### [GIVEN RECORDS]
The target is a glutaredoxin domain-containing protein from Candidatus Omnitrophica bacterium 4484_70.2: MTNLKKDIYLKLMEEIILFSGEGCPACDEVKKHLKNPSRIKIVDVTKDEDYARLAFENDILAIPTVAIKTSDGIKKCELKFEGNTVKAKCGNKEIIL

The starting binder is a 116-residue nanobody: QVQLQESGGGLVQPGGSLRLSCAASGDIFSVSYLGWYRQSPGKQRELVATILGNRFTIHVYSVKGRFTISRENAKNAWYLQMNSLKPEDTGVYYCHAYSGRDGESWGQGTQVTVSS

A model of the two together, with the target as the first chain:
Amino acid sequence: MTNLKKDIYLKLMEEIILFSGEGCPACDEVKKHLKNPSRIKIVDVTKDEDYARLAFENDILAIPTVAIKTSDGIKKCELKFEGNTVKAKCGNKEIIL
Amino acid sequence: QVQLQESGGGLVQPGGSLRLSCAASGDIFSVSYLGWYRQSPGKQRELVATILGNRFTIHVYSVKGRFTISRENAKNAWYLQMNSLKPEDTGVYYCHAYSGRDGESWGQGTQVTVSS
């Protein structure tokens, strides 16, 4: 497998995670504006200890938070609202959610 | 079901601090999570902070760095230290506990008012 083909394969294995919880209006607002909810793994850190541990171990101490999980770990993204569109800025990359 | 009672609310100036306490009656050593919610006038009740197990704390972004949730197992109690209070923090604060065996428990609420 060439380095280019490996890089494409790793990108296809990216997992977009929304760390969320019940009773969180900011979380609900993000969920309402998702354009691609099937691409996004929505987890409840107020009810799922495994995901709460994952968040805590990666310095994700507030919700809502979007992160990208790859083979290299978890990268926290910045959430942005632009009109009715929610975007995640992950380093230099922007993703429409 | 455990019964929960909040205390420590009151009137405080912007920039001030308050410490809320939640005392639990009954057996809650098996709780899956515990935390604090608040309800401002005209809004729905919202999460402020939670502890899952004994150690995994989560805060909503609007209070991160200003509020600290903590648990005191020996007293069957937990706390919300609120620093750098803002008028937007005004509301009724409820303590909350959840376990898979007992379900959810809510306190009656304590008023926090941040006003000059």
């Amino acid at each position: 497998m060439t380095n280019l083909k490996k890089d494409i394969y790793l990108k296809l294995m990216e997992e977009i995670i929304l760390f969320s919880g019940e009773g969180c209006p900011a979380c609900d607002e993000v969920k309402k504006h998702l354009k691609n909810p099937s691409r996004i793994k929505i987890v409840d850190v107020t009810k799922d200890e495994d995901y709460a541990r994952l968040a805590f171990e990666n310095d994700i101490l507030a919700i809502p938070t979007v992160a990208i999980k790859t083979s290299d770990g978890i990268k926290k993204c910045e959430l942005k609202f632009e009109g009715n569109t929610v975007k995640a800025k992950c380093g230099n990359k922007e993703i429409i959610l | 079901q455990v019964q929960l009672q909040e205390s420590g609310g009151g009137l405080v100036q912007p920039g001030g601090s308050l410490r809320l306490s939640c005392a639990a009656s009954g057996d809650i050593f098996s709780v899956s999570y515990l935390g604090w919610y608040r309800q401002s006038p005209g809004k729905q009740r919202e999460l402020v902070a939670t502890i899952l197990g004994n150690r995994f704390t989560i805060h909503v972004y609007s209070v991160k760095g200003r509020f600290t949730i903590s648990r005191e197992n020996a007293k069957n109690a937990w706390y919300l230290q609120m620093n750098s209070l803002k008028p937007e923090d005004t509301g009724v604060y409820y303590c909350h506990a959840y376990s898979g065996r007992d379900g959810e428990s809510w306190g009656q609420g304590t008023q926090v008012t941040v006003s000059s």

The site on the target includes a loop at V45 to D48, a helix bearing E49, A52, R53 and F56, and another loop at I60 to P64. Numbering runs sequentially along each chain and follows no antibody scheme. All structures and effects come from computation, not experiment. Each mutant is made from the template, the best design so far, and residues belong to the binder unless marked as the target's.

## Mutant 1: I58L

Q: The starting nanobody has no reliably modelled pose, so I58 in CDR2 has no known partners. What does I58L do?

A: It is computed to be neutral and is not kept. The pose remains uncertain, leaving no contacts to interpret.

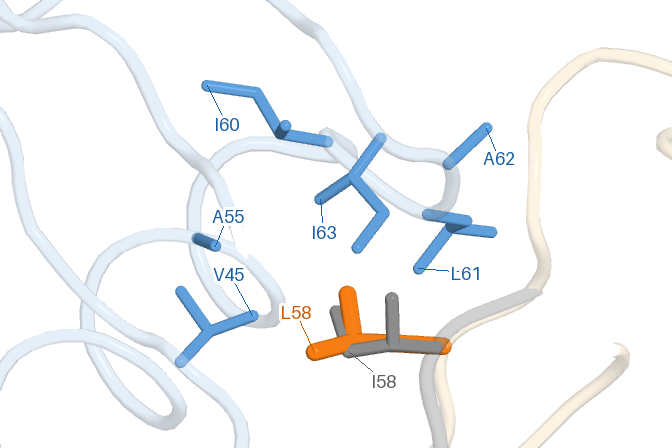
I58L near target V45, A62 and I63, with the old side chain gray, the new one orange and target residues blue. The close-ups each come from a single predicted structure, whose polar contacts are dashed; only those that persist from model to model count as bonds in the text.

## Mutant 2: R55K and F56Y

### [EXERCISE BRIEF]
Pick up at the line that holds "## Mutant 1: I58L" and restate each line, word for word, through the last line of the entries. Include both end lines but none of the pictures.

### [THE COMPLETED TASK]
## Mutant 1: I58L

Q: The starting nanobody has no reliably modelled pose, so I58 in CDR2 has no known partners. What does I58L do?

A: It is computed to be neutral and is not kept. The pose remains uncertain, leaving no contacts to interpret.

I58L near target V45, A62 and I63, with the old side chain gray, the new one orange and target residues blue. The close-ups each come from a single predicted structure, whose polar contacts are dashed; only those that persist from model to model count as bonds in the text.

## Mutant 2: R55K and F56Y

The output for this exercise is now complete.